TASK ITEM =
Among the entries below, take the line with "Engineer: Next, V50A" and the line with "The target is a", and output them and every line between them exactly, with nothing else.

Records from a data collection
▬▬▬

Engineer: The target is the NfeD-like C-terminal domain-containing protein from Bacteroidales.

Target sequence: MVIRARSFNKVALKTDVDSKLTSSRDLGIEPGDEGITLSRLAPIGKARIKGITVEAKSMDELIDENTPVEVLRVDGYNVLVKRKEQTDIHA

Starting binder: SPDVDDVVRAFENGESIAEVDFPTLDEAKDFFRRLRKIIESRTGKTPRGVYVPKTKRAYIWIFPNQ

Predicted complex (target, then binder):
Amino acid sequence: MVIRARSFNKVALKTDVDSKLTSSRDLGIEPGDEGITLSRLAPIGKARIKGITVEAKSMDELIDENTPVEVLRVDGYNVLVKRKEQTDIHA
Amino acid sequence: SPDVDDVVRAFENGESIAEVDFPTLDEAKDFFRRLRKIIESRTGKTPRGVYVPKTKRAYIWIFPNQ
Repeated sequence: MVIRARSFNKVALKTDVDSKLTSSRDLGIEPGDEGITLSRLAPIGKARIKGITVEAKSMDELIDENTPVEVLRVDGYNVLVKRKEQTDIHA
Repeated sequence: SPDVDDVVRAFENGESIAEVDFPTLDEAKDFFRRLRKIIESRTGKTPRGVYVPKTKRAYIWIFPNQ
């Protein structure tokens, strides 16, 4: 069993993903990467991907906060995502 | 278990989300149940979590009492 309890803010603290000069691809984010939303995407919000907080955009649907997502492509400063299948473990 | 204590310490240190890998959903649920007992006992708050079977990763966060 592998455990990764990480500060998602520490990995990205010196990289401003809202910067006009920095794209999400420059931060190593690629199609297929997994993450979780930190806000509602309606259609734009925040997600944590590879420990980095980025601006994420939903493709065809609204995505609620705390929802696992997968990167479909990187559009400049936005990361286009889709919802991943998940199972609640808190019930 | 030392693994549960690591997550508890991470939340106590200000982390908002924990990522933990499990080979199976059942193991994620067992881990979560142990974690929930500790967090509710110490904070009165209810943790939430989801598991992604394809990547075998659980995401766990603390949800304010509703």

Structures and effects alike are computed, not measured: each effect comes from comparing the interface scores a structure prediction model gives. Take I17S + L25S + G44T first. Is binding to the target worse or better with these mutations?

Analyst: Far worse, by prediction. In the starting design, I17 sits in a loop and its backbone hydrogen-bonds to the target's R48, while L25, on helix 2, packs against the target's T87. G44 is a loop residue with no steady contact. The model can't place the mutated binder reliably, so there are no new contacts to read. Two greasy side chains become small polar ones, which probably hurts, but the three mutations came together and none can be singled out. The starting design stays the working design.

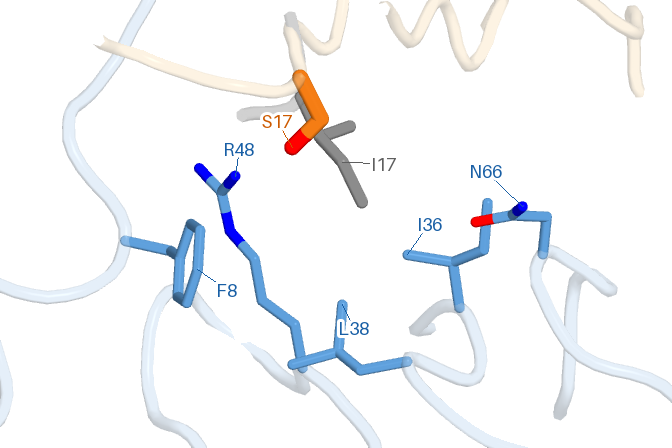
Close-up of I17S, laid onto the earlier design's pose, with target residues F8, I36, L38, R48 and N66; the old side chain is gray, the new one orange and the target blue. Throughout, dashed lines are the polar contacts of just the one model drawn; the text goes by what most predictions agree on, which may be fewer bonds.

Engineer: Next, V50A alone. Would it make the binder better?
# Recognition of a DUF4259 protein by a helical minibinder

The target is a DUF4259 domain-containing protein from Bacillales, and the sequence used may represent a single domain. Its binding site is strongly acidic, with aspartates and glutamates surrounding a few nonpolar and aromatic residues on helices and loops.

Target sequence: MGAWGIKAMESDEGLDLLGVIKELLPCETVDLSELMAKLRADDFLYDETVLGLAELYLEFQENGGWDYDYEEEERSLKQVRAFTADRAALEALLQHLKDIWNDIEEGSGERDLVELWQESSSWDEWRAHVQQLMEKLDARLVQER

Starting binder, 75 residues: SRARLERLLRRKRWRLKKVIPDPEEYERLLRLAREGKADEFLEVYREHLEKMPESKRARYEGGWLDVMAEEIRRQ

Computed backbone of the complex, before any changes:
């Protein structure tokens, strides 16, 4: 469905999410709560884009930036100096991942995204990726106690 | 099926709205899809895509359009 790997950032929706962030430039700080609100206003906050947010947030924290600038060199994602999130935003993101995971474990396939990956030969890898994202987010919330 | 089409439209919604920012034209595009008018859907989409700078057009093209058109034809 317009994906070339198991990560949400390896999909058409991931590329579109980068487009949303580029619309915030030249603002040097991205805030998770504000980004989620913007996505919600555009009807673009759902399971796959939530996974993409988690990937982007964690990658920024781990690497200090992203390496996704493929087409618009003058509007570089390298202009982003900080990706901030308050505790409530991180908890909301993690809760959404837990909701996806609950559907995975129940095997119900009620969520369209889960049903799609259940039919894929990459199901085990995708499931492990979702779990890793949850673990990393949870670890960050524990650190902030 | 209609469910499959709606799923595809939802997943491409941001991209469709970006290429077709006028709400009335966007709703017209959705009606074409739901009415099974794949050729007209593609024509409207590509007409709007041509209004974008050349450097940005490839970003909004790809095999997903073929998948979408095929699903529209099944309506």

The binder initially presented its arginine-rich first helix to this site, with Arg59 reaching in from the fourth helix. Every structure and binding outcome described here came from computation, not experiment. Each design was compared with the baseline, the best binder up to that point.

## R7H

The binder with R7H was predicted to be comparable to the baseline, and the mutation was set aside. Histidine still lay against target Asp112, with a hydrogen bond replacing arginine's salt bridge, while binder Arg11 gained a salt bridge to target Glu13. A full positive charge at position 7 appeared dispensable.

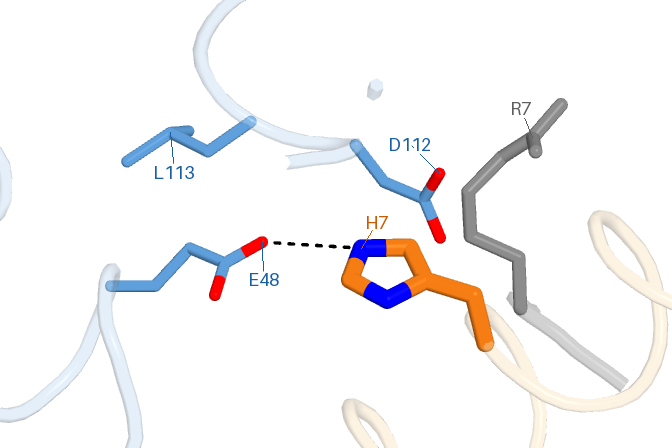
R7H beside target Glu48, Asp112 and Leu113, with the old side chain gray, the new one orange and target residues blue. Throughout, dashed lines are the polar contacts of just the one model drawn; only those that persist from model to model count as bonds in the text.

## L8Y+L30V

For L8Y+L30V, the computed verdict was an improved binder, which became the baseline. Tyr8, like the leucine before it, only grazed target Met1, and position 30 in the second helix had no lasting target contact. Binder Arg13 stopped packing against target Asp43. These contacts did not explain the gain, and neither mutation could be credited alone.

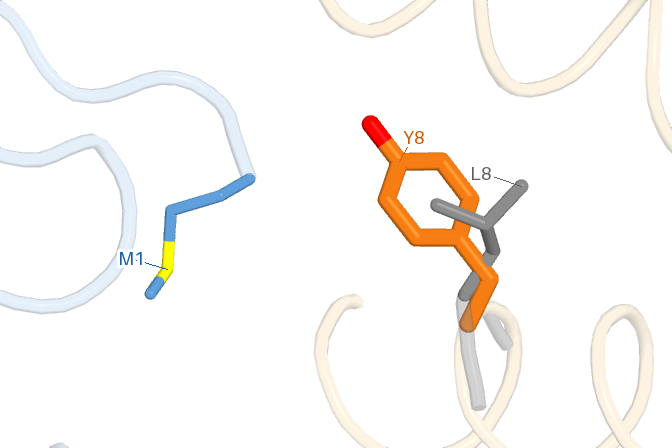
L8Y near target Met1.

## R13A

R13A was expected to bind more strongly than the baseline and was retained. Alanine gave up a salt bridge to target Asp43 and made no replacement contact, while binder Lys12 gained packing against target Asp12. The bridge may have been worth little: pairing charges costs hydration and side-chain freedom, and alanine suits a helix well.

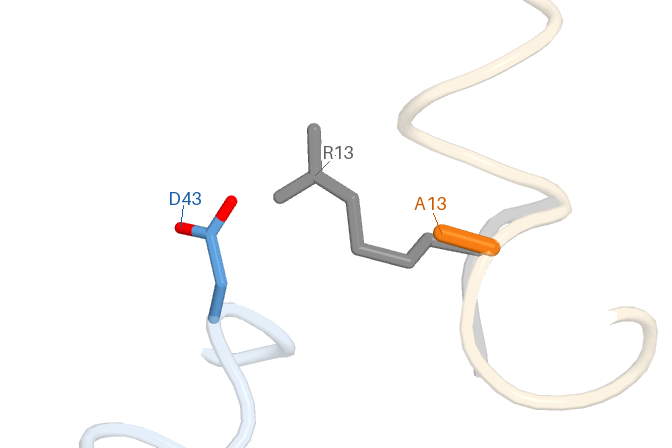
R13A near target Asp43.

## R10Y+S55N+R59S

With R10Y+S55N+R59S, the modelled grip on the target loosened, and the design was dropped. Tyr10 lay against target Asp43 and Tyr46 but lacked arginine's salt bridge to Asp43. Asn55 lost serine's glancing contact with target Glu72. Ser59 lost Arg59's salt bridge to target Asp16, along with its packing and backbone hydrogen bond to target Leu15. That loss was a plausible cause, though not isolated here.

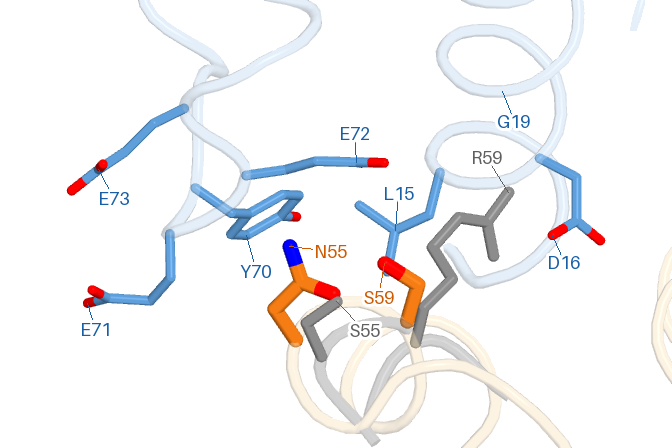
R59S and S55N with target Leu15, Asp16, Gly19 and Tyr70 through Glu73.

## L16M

▬▬▬

OUTPUT FOR THIS TASK =
Engineer: Next, V50A alone. Would it make the binder better?
# Recognition of a DUF4259 protein by a helical minibinder

The target is a DUF4259 domain-containing protein from Bacillales, and the sequence used may represent a single domain. Its binding site is strongly acidic, with aspartates and glutamates surrounding a few nonpolar and aromatic residues on helices and loops.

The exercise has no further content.